Quote the records below word for word, please, from the very first line through the one that contains "Co-folded model of", and nothing beyond it.

----- INPUT RECORDS -----

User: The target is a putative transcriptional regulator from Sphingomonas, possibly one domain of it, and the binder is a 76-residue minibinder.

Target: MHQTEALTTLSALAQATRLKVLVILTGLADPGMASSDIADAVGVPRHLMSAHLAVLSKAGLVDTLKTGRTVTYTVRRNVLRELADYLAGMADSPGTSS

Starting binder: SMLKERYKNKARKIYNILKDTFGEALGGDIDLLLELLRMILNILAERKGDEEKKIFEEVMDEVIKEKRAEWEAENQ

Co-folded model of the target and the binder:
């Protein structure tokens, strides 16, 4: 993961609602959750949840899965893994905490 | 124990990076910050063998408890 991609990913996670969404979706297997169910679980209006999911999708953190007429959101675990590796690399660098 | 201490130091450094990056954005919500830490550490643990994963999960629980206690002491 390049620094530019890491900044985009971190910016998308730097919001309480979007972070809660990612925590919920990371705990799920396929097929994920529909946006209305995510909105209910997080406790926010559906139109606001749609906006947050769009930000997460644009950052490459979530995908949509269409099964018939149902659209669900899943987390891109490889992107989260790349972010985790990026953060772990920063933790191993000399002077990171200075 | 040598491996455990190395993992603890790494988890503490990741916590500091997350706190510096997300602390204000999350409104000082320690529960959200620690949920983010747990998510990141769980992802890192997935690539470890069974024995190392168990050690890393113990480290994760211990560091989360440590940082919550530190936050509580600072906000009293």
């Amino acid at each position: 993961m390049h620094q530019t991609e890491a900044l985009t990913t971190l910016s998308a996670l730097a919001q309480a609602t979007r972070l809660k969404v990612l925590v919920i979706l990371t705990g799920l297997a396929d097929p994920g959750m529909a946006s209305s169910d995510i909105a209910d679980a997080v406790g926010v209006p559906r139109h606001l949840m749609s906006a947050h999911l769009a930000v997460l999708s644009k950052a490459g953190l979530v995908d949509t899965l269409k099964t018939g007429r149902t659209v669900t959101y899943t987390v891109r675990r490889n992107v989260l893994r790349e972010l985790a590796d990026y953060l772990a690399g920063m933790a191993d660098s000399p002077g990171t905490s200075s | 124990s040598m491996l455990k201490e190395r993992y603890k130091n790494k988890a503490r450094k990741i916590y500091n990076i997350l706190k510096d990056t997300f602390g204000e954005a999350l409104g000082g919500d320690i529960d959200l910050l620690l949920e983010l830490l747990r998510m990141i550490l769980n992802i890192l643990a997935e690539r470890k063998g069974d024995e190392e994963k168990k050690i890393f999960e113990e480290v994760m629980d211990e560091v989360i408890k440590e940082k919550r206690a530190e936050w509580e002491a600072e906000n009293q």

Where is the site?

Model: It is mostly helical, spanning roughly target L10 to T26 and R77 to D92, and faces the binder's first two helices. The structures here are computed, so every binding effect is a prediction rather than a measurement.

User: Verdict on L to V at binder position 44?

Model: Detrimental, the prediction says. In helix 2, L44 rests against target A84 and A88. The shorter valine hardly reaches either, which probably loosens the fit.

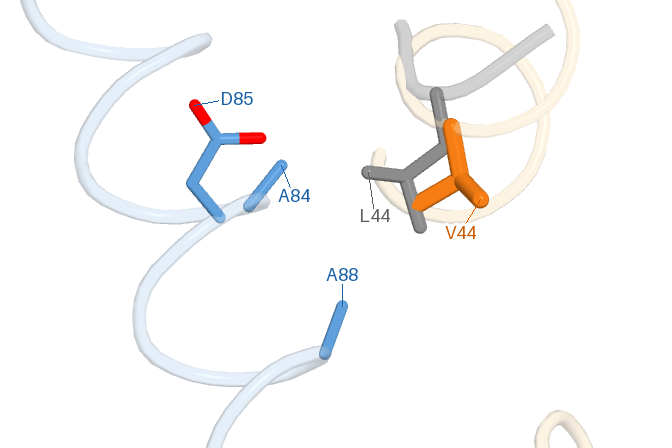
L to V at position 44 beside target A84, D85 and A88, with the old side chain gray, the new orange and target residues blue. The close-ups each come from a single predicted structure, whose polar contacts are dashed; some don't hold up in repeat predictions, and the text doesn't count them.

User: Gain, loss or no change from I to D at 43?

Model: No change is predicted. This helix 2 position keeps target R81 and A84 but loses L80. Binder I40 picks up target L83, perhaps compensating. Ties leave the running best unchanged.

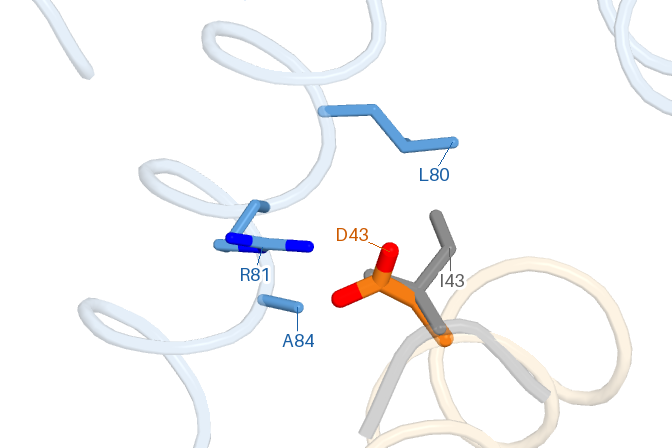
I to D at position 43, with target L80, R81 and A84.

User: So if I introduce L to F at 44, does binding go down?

-----

▶ ANSWER
User: The target is a putative transcriptional regulator from Sphingomonas, possibly one domain of it, and the binder is a 76-residue minibinder.

Target: MHQTEALTTLSALAQATRLKVLVILTGLADPGMASSDIADAVGVPRHLMSAHLAVLSKAGLVDTLKTGRTVTYTVRRNVLRELADYLAGMADSPGTSS

Starting binder: SMLKERYKNKARKIYNILKDTFGEALGGDIDLLLELLRMILNILAERKGDEEKKIFEEVMDEVIKEKRAEWEAENQ

Co-folded model of the target and the binder:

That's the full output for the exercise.